Each line of the data below between the one containing "The pose also" and the one containing "How does the", both included, is to be repeated exactly. Please omit pictures.

(Stored items from a collection)
_ _ _ _ _

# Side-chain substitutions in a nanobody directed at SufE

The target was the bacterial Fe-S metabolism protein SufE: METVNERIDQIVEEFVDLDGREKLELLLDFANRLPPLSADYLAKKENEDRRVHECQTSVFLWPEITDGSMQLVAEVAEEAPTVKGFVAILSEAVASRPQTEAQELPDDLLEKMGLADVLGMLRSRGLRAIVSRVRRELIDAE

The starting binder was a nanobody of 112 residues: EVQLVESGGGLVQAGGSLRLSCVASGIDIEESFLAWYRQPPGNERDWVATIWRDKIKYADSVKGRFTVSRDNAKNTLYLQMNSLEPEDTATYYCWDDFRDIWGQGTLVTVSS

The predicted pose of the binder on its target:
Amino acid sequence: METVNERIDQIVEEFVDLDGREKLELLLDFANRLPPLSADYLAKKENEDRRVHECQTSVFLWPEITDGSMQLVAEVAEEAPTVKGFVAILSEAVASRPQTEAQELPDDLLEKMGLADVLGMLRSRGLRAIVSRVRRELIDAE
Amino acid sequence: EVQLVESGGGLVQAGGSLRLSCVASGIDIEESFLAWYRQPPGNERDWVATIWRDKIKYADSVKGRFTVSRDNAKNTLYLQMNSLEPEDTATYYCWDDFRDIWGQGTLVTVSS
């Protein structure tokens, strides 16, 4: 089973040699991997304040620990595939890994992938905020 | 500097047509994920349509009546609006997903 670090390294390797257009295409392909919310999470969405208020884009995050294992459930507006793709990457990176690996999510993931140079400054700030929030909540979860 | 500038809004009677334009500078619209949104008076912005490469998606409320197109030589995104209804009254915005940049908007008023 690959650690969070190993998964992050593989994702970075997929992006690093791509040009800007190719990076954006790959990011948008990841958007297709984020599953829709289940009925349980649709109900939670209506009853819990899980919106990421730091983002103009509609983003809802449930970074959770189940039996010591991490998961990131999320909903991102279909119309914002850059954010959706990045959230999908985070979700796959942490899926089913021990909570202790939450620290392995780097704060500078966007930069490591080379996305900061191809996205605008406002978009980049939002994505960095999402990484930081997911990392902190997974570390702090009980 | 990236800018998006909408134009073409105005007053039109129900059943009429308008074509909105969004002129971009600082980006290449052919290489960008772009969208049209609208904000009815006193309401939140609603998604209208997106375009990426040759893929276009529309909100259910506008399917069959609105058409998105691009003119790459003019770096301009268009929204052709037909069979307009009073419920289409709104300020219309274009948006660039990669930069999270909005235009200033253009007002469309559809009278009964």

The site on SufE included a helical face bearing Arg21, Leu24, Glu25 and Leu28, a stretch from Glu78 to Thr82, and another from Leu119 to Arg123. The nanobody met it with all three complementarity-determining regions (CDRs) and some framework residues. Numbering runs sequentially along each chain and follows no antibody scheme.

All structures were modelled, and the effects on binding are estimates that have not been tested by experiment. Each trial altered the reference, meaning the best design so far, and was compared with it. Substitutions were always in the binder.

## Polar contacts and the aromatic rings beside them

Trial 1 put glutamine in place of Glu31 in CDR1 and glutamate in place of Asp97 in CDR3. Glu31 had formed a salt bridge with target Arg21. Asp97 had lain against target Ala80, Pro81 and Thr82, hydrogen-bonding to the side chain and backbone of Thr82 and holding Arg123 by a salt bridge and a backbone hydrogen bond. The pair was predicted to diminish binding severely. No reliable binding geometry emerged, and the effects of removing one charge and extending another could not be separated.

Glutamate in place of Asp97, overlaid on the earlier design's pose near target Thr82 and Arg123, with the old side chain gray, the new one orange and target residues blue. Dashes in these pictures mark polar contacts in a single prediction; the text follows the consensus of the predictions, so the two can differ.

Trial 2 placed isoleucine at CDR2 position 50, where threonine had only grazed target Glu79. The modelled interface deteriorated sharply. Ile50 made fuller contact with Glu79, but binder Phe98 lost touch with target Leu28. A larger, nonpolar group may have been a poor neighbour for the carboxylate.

_ _ _ _ _

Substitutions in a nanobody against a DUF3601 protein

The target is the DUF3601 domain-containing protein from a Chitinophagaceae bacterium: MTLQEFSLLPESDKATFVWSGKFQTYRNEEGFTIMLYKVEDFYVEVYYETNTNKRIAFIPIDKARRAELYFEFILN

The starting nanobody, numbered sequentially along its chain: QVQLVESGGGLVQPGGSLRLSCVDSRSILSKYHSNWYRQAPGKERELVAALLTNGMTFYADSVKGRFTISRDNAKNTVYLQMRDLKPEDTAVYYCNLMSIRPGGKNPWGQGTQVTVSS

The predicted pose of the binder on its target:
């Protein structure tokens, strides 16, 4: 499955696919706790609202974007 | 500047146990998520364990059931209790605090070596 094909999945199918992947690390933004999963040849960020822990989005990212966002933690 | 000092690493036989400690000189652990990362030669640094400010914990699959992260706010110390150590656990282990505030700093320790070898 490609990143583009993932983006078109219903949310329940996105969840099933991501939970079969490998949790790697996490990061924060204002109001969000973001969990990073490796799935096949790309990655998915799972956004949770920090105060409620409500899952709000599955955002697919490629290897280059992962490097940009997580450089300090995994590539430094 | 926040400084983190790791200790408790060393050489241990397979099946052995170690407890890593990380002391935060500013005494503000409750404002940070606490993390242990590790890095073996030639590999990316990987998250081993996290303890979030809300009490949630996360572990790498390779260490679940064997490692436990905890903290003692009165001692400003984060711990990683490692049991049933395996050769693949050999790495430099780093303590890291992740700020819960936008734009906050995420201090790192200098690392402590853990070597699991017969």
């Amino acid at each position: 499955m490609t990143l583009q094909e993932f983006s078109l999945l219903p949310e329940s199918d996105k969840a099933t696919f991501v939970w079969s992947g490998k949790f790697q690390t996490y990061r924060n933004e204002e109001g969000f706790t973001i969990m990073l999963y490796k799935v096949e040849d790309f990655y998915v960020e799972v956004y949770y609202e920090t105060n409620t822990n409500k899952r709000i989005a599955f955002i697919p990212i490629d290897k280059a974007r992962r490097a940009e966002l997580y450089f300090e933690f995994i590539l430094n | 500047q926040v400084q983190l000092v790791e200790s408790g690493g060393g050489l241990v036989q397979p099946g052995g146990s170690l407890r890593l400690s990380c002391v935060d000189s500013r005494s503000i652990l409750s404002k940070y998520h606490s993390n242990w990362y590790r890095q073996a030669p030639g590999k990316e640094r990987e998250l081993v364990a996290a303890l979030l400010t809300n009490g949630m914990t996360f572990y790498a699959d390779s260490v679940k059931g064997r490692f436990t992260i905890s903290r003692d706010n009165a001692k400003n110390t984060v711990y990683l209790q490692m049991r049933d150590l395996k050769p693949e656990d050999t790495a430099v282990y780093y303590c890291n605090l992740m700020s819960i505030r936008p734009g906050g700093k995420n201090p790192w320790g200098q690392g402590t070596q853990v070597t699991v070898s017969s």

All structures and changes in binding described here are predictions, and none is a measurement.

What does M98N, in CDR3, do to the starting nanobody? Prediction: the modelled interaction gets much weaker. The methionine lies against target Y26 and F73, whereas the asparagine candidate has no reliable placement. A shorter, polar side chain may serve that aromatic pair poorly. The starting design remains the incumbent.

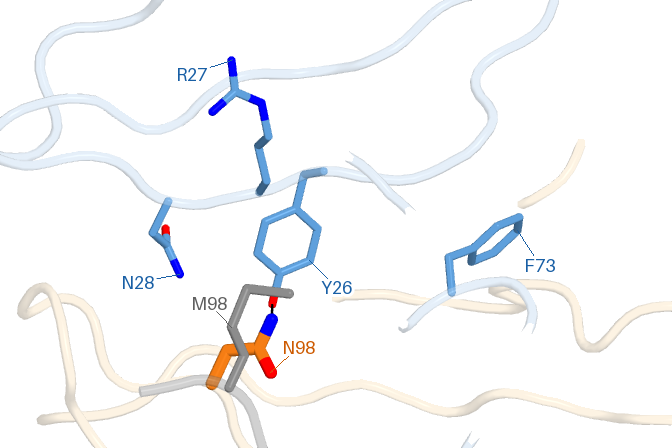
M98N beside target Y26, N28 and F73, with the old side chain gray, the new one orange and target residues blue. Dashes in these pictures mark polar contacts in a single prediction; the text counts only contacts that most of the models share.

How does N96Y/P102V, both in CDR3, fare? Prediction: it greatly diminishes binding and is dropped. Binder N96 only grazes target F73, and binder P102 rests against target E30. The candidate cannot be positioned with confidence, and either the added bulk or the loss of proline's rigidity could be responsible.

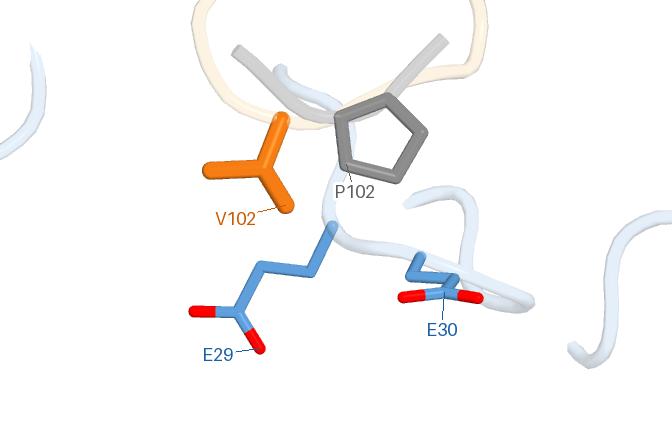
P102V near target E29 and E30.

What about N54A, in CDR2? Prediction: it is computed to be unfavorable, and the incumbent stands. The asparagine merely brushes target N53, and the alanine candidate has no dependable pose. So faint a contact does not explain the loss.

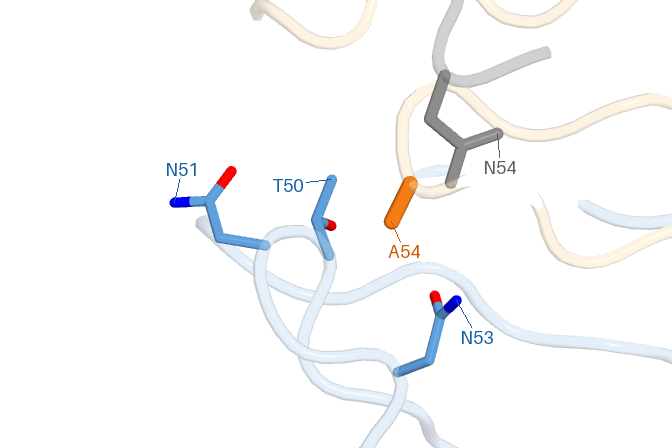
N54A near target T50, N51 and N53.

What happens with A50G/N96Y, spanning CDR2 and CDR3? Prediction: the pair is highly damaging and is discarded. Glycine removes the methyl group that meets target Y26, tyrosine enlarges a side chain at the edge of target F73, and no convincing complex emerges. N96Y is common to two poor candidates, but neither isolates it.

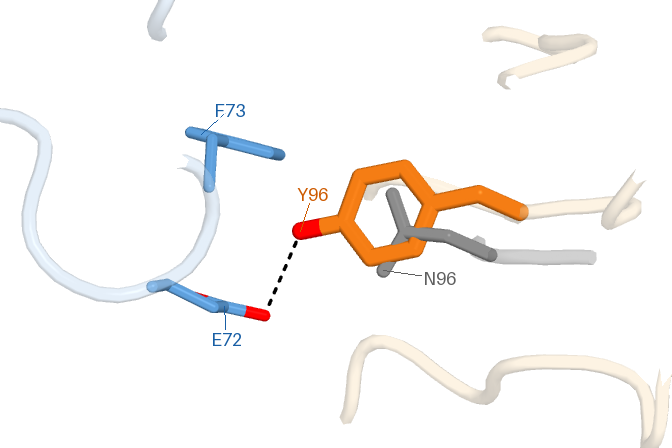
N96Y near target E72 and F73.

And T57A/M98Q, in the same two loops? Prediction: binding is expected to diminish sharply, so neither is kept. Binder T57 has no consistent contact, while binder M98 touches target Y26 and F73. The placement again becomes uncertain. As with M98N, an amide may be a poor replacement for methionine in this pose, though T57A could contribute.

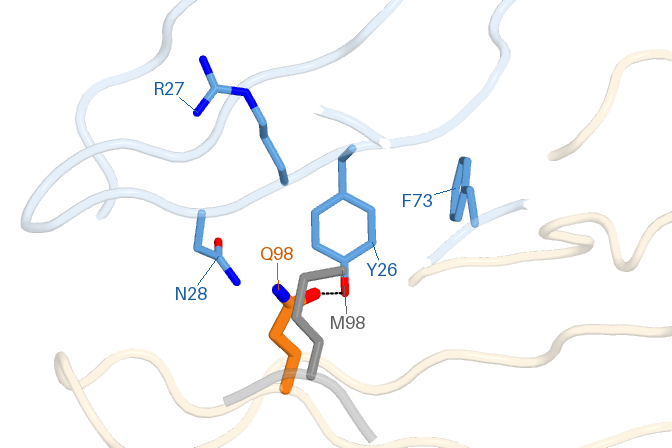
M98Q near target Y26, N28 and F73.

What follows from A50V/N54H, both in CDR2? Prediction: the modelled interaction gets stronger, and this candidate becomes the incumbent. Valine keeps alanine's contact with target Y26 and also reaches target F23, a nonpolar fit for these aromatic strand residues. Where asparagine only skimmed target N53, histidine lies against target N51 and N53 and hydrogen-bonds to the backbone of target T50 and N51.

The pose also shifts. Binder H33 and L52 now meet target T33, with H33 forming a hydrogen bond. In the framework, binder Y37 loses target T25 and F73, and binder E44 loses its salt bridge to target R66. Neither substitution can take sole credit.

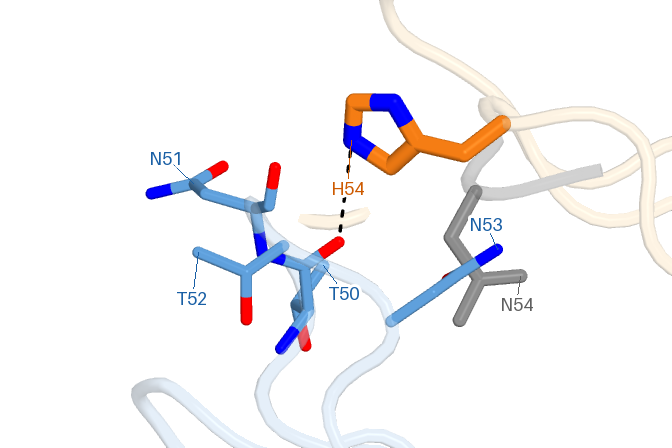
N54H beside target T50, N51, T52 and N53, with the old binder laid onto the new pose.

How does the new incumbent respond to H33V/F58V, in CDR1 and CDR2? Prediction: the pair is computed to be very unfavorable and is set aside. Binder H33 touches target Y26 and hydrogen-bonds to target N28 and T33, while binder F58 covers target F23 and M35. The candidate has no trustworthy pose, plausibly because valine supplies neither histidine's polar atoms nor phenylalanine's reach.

_ _ _ _ _

REPLY:
The pose also shifts. Binder H33 and L52 now meet target T33, with H33 forming a hydrogen bond. In the framework, binder Y37 loses target T25 and F73, and binder E44 loses its salt bridge to target R66. Neither substitution can take sole credit.

N54H beside target T50, N51, T52 and N53, with the old binder laid onto the new pose.

How does the new incumbent respond to H33V/F58V, in CDR1 and CDR2? Prediction: the pair is computed to be very unfavorable and is set aside. Binder H33 touches target Y26 and hydrogen-bonds to target N28 and T33, while binder F58 covers target F23 and M35. The candidate has no trustworthy pose, plausibly because valine supplies neither histidine's polar atoms nor phenylalanine's reach.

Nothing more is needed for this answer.